風物

當我們去到「東北」,進入「滿洲」,可以看到什麼?明白什麼?

在這片廣大的土地上,其實有兩種敘事、兩個視角,想真正理解它,就要在經濟重創、人口外移的東北,重新發現滿洲。

中國遼寧省東北部瀋陽市,一位演員穿著清代服裝表演。

中國遼寧省東北部瀋陽市,一位演員穿著清代服裝表演。攝:Ten Eng Koon/AFP/Getty Images

特約撰稿人 富察 發自台北

刊登於 2017-07-03

#重回滿洲#旅行

美國的旅行作家梅英東(Michael Meyer)在他的《在滿洲》一書中說,對於中國人來說,在任何名詞前冠上「東北」一詞,會讓他想起輕快的特長母音,及馬鈴薯與豬肉水餃一起下鍋的酸白菜,還有眾所周知的那些生性強悍卻又謙虛的人們(東北人都是活雷鋒)。

這確實是大部分中國人以及港台華人對東北的刻板印象,它和粗獷的民風、白山黑水和流行文化中的「小品」(二人轉),以及行政劃分上的「東三省」始終脫離不開,已經被標籤化,而它的內涵、文化背景和它在歷史上扮演的角色和意義無足輕重。這種認知或許會付出代價,歷史已經證明,也可能繼續證明。就像傅斯年在1930年代所焦慮的那樣,「持東北事以問國人,每多不知其蘊。」

實際上,「東北」這個標籤不過一百年左右的歷史,在歷史的巨流中不過是一滴浪花。它首先是在義和團亂中移民滿洲的山東或河北漢人站在原鄉角度的稱呼,其次是被中國官方在政治上去滿洲化的結果。所以,在廣袤傳奇般的白山黑水裡,其實有兩種敘事,兩個視角,分別是「東北」和「滿洲」,而我們要真正的理解它,就要在經濟重創、人口外移的傷痕累累的東北重新發現滿洲。

滿洲的故事

據說在今天中國的媒體和非學術出版品中,是不可提及「滿洲」這個詞的,否則就是政治不正確。但弔詭的是有兩個例外,一個是「偽滿洲國」(舊址在長春),一個是「中共滿洲省委」(舊址在瀋陽)。從這些令人會心一笑的政治正確中,我們則可以窺到「滿洲」真的是存在過。

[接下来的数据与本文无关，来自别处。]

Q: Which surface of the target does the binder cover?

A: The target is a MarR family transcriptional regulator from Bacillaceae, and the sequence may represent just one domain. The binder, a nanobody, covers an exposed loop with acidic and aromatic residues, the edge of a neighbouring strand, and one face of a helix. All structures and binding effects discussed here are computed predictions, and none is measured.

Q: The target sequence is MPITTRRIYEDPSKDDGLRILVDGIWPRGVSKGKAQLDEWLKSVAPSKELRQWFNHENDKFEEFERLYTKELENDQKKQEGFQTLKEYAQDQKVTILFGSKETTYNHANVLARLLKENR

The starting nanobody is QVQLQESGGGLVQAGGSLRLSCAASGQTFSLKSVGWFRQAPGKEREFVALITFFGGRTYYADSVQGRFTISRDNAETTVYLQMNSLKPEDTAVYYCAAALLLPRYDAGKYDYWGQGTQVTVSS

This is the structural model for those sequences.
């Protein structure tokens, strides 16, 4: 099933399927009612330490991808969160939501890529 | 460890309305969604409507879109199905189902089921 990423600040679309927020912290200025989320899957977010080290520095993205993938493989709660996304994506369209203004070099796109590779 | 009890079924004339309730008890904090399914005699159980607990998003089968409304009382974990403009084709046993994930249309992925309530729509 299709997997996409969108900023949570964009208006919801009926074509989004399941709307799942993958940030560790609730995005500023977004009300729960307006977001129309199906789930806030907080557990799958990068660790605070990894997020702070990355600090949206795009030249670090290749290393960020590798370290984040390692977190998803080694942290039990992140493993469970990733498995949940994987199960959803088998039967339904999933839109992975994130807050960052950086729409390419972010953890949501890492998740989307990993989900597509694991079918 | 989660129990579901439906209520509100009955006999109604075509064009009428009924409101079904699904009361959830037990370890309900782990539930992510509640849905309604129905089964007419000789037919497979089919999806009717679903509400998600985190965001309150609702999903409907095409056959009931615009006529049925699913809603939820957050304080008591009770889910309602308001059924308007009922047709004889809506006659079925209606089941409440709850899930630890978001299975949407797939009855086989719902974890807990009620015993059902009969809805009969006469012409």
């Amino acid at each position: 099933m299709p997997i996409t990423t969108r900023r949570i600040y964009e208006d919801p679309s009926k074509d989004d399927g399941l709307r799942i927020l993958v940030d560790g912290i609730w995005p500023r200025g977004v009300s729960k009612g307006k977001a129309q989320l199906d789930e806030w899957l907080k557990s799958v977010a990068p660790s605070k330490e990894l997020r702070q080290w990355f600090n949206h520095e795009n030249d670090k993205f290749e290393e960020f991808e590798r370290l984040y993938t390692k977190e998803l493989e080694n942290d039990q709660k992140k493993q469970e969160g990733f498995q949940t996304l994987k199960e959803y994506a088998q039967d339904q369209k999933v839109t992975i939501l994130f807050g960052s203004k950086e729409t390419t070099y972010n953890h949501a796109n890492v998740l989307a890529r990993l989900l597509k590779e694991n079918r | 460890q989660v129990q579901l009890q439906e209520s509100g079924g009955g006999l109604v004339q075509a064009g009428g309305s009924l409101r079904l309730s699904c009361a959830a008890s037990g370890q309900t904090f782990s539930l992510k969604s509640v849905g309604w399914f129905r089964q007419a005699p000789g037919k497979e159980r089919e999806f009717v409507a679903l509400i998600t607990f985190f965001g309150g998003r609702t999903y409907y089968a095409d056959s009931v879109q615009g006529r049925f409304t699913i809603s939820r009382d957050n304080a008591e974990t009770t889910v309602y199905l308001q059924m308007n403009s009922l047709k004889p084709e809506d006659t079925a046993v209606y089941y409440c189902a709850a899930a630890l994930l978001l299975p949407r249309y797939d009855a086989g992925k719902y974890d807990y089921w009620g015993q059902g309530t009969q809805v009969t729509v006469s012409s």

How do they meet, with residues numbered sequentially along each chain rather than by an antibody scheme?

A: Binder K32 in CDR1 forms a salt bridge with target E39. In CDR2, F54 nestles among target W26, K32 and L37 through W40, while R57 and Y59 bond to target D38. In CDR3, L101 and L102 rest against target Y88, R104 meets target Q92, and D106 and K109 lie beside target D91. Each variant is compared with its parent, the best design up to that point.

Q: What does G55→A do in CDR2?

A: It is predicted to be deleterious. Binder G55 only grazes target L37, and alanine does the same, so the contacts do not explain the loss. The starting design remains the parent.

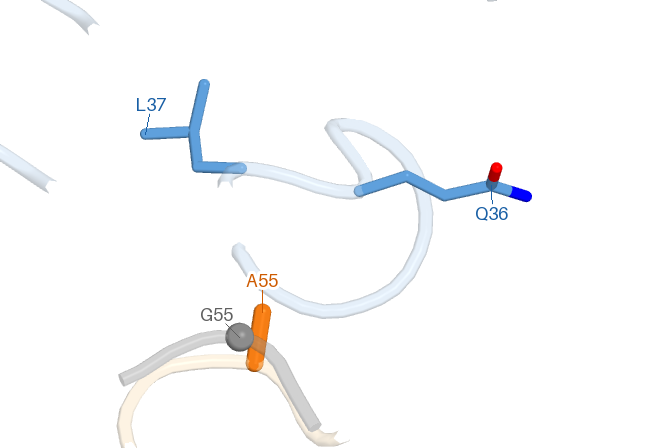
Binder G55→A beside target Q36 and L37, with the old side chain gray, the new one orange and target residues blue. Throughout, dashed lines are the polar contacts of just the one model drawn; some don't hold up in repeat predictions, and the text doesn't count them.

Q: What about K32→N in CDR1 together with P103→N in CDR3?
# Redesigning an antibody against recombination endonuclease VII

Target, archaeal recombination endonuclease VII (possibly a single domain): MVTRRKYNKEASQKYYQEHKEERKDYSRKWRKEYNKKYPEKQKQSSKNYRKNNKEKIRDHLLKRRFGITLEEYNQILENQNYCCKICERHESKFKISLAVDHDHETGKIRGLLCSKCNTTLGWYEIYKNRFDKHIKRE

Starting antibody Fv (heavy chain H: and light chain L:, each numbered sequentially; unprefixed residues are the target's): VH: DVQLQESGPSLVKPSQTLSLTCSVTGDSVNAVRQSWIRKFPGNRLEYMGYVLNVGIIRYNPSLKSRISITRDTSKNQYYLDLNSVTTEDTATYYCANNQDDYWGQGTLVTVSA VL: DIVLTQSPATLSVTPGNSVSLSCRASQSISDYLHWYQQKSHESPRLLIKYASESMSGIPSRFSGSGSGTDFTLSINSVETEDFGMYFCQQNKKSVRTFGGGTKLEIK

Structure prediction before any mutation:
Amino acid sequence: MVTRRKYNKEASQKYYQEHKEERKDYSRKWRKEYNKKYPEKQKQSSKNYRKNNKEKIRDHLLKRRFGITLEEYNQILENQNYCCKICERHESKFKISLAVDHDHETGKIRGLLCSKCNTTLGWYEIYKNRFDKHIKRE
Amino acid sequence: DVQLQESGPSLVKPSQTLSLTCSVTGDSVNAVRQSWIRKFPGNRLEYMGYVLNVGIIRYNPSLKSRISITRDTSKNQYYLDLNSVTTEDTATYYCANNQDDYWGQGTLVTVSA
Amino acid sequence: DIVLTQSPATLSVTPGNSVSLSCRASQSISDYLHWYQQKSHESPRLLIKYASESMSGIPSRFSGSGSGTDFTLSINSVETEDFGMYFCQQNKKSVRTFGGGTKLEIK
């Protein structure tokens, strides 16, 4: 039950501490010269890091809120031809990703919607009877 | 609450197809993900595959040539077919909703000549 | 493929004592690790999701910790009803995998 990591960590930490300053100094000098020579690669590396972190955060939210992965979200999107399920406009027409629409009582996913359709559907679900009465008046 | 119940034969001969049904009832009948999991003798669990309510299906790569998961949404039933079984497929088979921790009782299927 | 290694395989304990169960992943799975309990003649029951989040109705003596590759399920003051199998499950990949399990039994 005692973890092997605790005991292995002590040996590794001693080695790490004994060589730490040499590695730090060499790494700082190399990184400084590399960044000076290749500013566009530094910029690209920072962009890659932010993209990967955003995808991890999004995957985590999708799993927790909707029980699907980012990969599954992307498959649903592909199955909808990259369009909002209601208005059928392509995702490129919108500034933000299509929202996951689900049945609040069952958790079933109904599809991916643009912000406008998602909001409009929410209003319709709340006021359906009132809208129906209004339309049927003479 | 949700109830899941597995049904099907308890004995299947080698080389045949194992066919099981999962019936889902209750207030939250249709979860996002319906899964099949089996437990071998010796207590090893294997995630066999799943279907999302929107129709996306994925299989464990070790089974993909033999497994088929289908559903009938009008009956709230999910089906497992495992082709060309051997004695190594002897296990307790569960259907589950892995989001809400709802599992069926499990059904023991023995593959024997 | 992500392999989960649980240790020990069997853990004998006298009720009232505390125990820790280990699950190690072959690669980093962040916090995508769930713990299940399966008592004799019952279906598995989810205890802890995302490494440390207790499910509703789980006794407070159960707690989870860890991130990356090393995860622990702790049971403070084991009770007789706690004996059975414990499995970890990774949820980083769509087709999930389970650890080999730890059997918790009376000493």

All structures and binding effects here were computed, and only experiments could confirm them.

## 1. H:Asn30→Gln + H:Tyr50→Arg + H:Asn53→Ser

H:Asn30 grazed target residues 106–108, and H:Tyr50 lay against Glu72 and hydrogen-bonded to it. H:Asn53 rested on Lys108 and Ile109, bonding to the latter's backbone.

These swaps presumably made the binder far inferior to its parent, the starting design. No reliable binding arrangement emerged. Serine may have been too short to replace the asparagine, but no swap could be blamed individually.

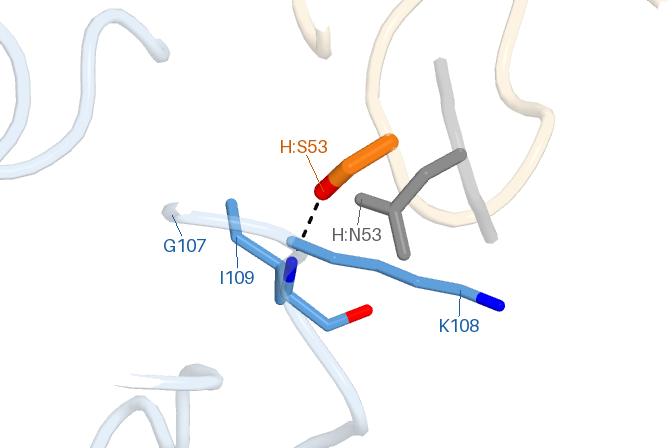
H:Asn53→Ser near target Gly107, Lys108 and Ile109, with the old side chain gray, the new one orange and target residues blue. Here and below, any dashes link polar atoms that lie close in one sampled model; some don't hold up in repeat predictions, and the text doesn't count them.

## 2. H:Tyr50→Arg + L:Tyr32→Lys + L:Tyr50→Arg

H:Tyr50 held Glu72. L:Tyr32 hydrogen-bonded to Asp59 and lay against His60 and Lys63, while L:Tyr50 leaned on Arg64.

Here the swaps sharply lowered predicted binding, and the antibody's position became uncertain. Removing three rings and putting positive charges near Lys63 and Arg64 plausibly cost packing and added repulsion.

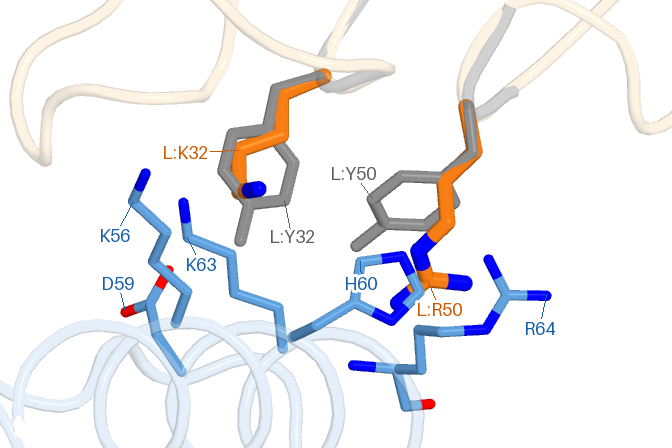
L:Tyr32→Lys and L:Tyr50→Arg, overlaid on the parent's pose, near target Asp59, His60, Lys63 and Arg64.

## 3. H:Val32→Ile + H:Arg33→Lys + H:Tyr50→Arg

把山海關外的土地稱之為「滿洲」,最初始於日本人。因為這片土地的主人是滿洲人之故。隨後西方世界也就如此稱呼這塊土地。中共在1930年代在此設置辦公機構時,也叫「滿洲省委」而非「東北省委」。漢文化用「正名」代表合法性,茲事體大,這種思維導致中共在主導了滿洲的權利後,改名為「東北」,就像漢城一定要改為首爾一樣,是出於同樣的思維。

滿洲故事的關鍵詞是什麼呢?無法避開的一個答案是「征服中國」。從壓制北宋的遼國(916年-1125年)、到吞併中國核心區域並壓制南宋的金國、再到完全控制中國疆域近三百年的滿清,似乎是三部曲般的大型連續劇上演了幾百年。如果再把北魏隋唐五百年的「滲透王朝」——他們是來自滿洲的鮮卑人所建立的王朝——加進來的話,滿洲主宰和主導中國的歷史幾乎長達千年。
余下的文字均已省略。